Extracted records

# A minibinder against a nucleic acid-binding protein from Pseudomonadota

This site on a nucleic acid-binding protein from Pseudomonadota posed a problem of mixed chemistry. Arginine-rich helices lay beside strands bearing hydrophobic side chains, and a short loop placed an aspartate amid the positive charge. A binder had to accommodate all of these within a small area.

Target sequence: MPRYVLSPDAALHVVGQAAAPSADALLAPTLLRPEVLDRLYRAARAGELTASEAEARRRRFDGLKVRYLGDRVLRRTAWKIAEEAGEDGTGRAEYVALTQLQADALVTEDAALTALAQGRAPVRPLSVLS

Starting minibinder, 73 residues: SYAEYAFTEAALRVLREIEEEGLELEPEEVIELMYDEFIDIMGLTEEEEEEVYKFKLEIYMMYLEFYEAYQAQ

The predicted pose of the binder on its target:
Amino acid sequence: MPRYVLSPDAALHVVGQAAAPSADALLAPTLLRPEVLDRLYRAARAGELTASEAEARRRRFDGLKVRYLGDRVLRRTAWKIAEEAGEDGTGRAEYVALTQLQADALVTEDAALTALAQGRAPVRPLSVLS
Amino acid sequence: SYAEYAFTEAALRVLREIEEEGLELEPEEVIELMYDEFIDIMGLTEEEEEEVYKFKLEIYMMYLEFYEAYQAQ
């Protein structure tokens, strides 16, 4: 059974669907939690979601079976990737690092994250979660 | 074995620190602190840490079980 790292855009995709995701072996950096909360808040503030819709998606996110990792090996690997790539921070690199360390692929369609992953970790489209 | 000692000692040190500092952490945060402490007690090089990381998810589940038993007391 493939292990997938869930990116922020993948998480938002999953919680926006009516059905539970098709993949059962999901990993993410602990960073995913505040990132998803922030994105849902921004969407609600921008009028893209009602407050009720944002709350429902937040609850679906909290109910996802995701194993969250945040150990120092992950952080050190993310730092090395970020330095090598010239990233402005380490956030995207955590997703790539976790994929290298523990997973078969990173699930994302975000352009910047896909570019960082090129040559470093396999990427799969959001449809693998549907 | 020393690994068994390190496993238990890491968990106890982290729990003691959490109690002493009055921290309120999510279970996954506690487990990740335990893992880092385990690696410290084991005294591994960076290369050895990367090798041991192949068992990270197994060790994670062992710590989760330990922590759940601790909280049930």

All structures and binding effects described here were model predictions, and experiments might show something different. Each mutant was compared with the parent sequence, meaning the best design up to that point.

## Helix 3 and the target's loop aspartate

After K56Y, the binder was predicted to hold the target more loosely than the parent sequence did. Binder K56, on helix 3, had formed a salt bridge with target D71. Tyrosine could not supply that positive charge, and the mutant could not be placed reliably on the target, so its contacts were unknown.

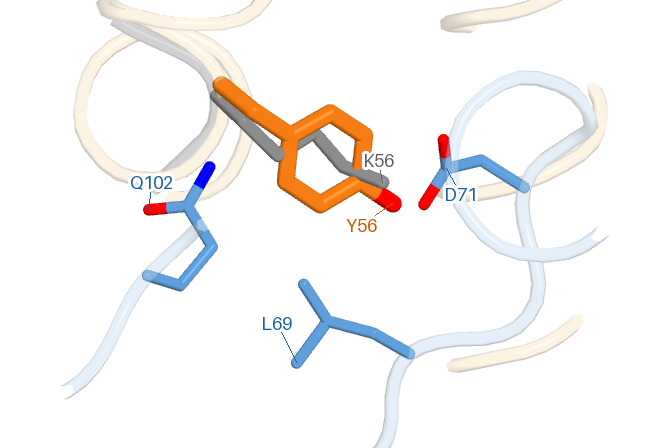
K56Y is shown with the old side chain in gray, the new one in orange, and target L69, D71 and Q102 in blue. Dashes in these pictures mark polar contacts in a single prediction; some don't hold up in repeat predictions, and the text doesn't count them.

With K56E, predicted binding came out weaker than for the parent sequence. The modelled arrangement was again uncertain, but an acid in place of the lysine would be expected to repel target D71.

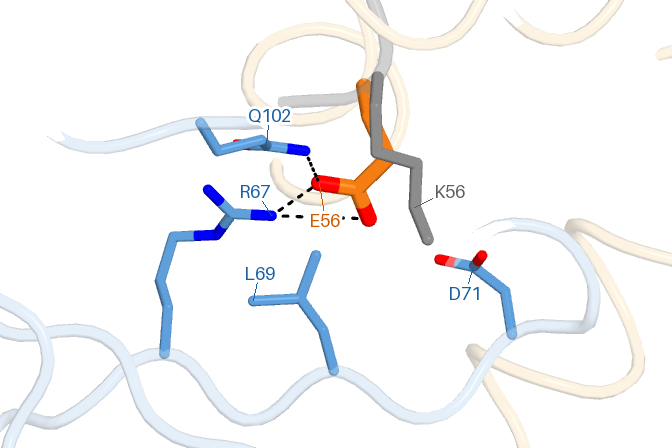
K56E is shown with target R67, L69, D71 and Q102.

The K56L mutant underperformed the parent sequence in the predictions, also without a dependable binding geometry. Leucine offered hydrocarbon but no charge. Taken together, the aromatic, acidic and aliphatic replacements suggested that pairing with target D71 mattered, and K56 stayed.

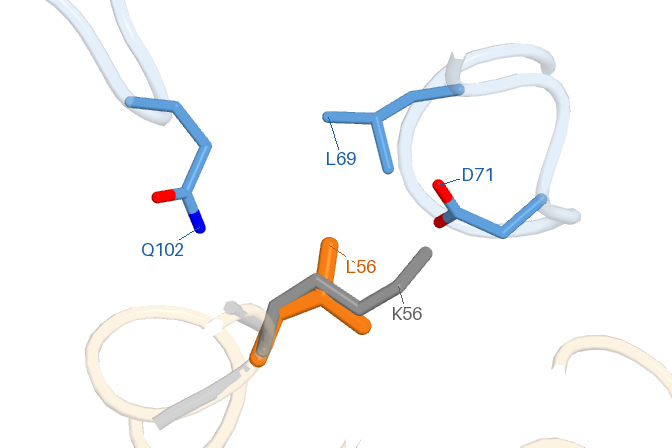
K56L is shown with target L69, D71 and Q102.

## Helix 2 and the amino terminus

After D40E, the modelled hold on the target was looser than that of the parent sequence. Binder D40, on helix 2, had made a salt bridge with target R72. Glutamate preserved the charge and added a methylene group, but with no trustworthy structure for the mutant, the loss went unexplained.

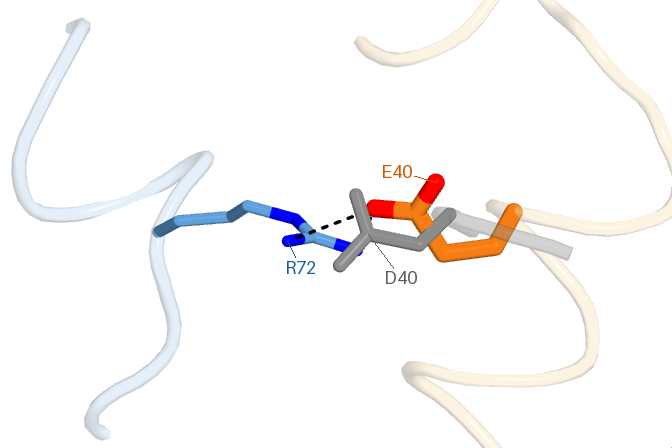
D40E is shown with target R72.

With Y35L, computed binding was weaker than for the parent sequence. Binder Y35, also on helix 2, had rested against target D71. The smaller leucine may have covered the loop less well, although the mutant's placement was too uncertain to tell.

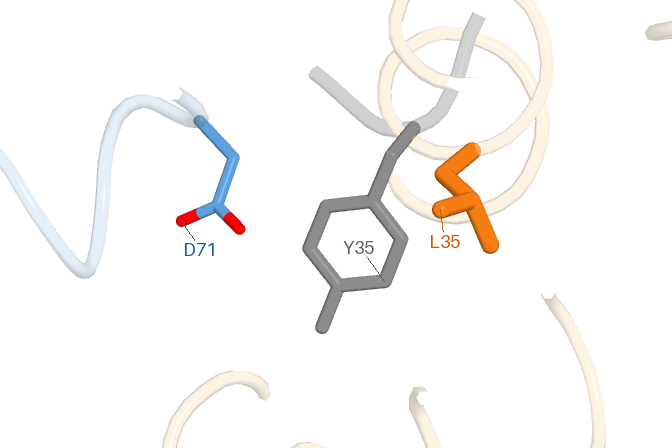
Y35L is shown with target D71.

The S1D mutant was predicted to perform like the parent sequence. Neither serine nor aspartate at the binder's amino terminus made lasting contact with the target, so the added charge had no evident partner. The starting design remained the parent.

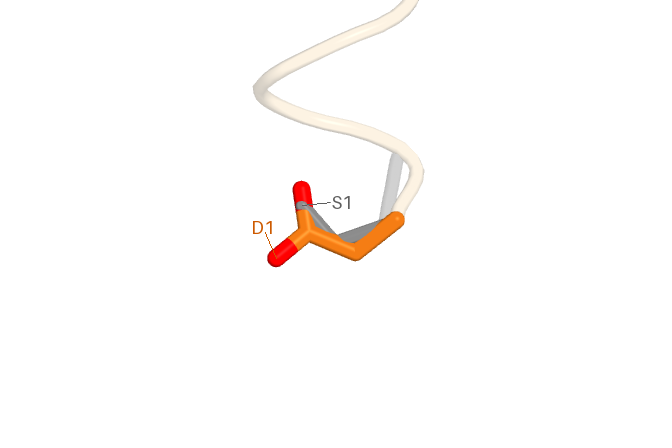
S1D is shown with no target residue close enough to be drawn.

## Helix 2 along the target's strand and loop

**What is required:** All that is wanted is an exact copy of the lines from the line bearing "Y35L is shown with target D71." through the final line of the entries, including both ends but no pictures.

**Your response:**
Y35L is shown with target D71.

The S1D mutant was predicted to perform like the parent sequence. Neither serine nor aspartate at the binder's amino terminus made lasting contact with the target, so the added charge had no evident partner. The starting design remained the parent.

S1D is shown with no target residue close enough to be drawn.

## Helix 2 along the target's strand and loop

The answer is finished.